One might argue that Iran can wait out the Trump presidency, hoping that a Democrat wins the November 2020 election. After all, virtually all the Democratic candidates are committed to returning the United States to the nuclear deal.

The election, however, is well over a year away, and Iran cannot know whether Mr. Trump will be defeated. Even if he is, Tehran cannot be sure the new president will deliver on that promise, not only because one can never be certain about the future intentions of foreign leaders, but also because American-Iranian relations are likely to become even more poisonous between now and the election. No sensible Iranian leader is going to wage his country’s survival on who gets elected president of the United States.
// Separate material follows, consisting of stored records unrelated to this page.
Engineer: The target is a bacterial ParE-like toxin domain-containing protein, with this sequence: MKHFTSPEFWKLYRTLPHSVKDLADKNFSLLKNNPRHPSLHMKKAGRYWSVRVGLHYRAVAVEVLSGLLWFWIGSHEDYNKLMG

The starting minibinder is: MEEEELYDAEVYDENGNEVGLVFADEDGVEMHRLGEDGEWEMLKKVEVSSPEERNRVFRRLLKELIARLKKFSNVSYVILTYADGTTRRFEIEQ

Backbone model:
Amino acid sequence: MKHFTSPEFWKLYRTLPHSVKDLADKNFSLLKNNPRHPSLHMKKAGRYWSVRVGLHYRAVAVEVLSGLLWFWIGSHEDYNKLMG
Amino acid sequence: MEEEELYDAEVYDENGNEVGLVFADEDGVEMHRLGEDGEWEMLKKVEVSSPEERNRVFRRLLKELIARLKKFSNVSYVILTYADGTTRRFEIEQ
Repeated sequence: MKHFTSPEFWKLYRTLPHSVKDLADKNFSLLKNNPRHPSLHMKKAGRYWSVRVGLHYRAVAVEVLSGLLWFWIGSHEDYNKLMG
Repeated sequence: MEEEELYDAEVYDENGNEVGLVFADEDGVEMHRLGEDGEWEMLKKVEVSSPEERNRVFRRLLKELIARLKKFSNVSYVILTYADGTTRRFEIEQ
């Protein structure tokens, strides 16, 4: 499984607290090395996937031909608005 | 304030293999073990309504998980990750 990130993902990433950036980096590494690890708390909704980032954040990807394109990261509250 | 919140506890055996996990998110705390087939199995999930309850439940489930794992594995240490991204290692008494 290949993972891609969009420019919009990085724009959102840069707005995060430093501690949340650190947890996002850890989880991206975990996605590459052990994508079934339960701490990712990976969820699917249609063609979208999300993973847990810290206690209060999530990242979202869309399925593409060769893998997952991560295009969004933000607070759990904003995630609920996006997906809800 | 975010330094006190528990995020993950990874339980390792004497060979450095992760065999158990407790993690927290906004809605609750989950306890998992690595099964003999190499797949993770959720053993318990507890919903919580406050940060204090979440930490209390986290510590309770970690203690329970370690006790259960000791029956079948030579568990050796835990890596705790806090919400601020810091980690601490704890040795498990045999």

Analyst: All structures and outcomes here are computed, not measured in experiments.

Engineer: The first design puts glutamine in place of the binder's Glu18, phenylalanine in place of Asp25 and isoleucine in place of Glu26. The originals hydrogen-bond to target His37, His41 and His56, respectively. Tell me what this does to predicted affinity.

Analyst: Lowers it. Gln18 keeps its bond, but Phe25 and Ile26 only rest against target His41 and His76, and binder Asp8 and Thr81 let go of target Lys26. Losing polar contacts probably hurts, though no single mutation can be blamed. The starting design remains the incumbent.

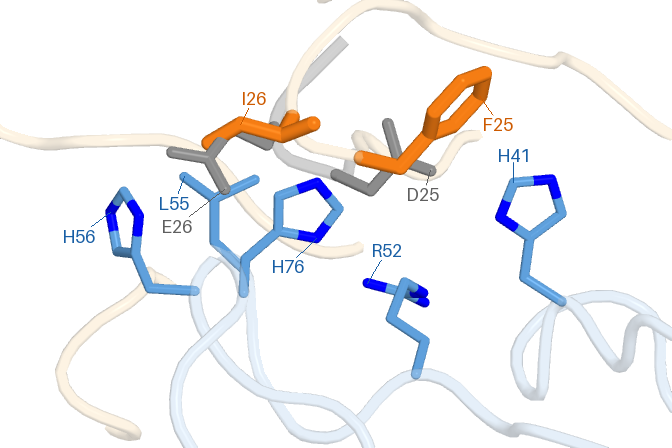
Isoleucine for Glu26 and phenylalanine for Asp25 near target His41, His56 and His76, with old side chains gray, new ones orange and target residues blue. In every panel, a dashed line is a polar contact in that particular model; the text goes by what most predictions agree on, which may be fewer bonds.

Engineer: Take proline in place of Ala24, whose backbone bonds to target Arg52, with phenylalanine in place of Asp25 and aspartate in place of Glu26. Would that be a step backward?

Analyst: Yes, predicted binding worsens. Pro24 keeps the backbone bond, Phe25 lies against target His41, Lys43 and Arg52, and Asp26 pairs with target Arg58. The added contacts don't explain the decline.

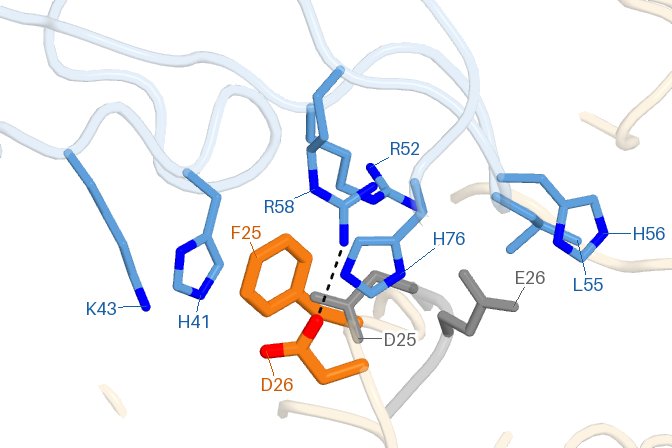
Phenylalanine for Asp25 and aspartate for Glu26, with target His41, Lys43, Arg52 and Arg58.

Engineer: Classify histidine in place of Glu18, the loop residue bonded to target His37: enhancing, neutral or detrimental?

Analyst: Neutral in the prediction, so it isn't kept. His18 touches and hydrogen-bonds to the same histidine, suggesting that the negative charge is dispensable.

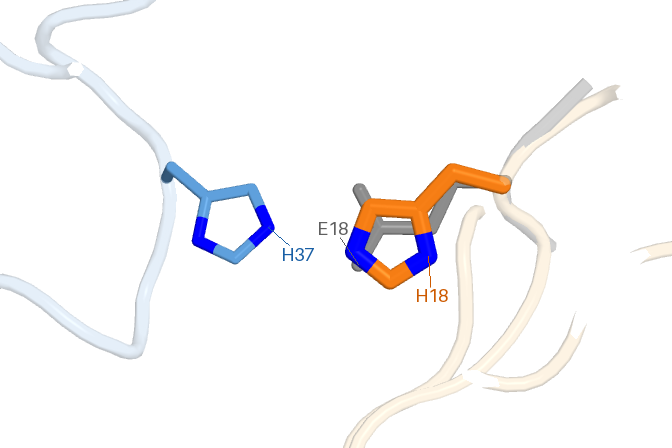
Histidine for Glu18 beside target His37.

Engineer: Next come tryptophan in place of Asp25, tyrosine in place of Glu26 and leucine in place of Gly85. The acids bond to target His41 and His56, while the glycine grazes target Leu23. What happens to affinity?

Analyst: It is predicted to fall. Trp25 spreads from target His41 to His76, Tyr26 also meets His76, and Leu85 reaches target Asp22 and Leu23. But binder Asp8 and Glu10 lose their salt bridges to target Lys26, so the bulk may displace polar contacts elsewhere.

It makes much more sense for Iran to acquire nuclear weapons rather than gamble on the possibility that America’s Iran policy will radically shift once again. Surely many Iranian policymakers — and especially the hard-liners among them — now recognize that if they had acquired a survivable nuclear arsenal in the early 2000s, the Trump administration would not be threatening their survival today.

The one slim chance for heading off a nuclear-armed Iran is a radical reversal of American policy. Mr. Trump would have to begin by parting company with the hard-line advisers who helped lead him astray. Ultimately, he would have to return the United States to the 2015 agreement, ease sanctions and appoint an experienced and fair-minded representative to negotiate a new deal. He would also have to endure the storm of protests that would come from his own party, influential donors, and allies like Israel and Saudi Arabia.

Regrettably, Mr. Trump is more likely to escalate the pressure on Iran to salvage a flawed policy rather than accept the political costs of a course correction — a blunder that will drive Iran to join the nuclear club.

John J. Mearsheimer is a professor of political science at the University of Chicago and the author, most recently, of “The Great Delusion: Liberal Dreams and International Realities.”